What to do
Gather all lines in the entries below that include the word "damaging".

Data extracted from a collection
########################################

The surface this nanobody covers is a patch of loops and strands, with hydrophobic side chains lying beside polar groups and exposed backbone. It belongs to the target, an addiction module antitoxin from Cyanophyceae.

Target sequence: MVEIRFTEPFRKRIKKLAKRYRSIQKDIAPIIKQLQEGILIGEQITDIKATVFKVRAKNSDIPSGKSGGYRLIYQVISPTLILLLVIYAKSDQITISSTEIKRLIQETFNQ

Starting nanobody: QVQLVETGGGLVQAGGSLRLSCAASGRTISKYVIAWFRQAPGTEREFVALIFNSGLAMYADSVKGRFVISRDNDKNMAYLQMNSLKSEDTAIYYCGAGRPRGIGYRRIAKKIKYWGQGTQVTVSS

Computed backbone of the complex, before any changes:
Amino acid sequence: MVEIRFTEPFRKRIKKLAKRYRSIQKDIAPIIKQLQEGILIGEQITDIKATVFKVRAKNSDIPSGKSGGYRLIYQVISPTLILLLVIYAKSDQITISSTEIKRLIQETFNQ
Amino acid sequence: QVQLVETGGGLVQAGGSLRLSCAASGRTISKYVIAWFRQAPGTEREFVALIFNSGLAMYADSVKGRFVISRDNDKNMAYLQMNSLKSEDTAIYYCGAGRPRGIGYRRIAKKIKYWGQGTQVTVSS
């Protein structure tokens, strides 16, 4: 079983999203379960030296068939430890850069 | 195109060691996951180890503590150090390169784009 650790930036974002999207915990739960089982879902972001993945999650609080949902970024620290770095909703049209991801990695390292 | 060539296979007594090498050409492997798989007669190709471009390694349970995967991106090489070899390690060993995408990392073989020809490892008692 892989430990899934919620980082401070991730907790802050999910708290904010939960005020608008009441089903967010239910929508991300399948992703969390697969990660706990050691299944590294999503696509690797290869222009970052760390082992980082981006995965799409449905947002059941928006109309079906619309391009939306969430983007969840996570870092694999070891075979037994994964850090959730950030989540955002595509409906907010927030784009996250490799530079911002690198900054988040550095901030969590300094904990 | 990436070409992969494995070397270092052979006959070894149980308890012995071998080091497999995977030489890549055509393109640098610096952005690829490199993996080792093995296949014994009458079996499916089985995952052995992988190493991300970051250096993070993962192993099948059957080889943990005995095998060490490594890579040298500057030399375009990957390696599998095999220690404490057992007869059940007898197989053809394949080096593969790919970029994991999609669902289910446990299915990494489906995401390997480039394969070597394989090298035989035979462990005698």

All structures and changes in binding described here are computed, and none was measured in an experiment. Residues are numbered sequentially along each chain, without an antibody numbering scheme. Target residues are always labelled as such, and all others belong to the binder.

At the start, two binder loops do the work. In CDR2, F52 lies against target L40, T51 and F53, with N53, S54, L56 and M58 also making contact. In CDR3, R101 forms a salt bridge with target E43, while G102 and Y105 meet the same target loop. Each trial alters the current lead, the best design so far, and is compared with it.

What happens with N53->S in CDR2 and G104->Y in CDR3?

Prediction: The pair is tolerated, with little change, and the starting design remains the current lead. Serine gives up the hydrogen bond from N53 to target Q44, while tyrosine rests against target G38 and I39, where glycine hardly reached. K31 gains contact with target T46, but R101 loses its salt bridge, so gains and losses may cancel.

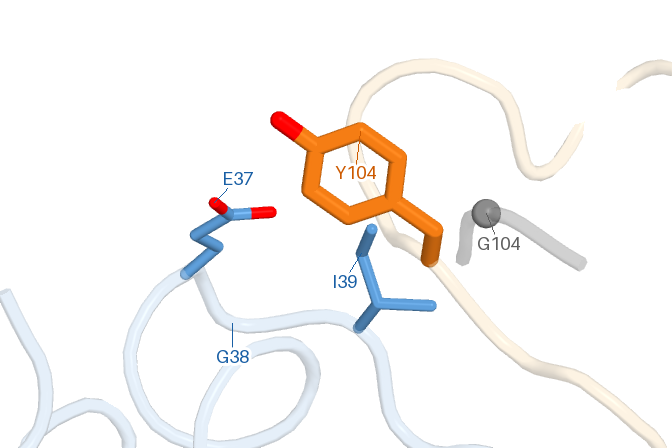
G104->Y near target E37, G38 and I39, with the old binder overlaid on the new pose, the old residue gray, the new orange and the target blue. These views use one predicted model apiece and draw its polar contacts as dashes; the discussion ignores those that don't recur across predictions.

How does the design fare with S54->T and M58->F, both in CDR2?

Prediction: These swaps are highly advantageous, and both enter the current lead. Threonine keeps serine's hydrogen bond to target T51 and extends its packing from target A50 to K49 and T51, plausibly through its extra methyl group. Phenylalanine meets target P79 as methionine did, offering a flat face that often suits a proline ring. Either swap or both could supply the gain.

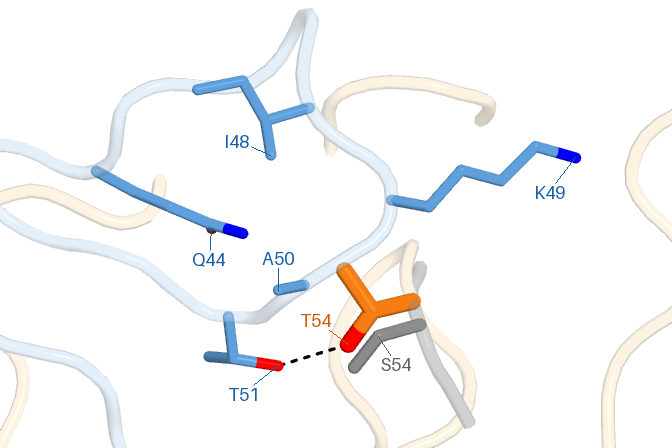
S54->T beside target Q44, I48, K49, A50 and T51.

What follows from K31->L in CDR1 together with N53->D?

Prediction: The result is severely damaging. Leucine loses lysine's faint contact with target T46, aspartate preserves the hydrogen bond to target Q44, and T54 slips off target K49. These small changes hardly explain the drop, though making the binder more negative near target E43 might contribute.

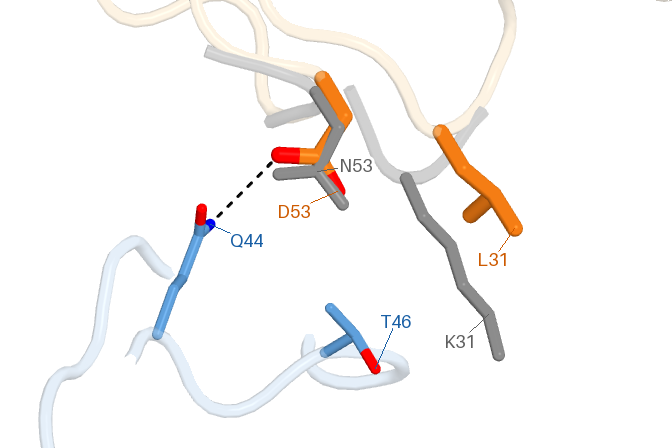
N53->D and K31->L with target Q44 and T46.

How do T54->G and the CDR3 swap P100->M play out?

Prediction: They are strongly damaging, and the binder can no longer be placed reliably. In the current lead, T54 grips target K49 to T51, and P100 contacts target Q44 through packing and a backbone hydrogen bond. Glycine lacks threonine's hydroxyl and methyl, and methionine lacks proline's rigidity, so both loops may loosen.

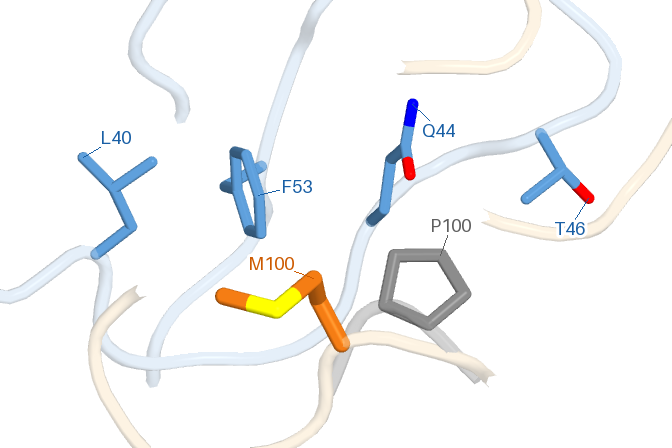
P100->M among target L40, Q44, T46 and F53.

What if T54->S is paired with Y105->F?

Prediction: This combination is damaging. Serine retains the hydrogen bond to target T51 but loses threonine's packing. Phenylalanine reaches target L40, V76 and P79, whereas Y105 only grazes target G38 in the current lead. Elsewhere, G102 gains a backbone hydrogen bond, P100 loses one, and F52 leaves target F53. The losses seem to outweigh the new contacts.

########################################

Answer below
Prediction: The result is severely damaging. Leucine loses lysine's faint contact with target T46, aspartate preserves the hydrogen bond to target Q44, and T54 slips off target K49. These small changes hardly explain the drop, though making the binder more negative near target E43 might contribute.
Prediction: They are strongly damaging, and the binder can no longer be placed reliably. In the current lead, T54 grips target K49 to T51, and P100 contacts target Q44 through packing and a backbone hydrogen bond. Glycine lacks threonine's hydroxyl and methyl, and methionine lacks proline's rigidity, so both loops may loosen.
Prediction: This combination is damaging. Serine retains the hydrogen bond to target T51 but loses threonine's packing. Phenylalanine reaches target L40, V76 and P79, whereas Y105 only grazes target G38 in the current lead. Elsewhere, G102 gains a backbone hydrogen bond, P100 loses one, and F52 leaves target F53. The losses seem to outweigh the new contacts.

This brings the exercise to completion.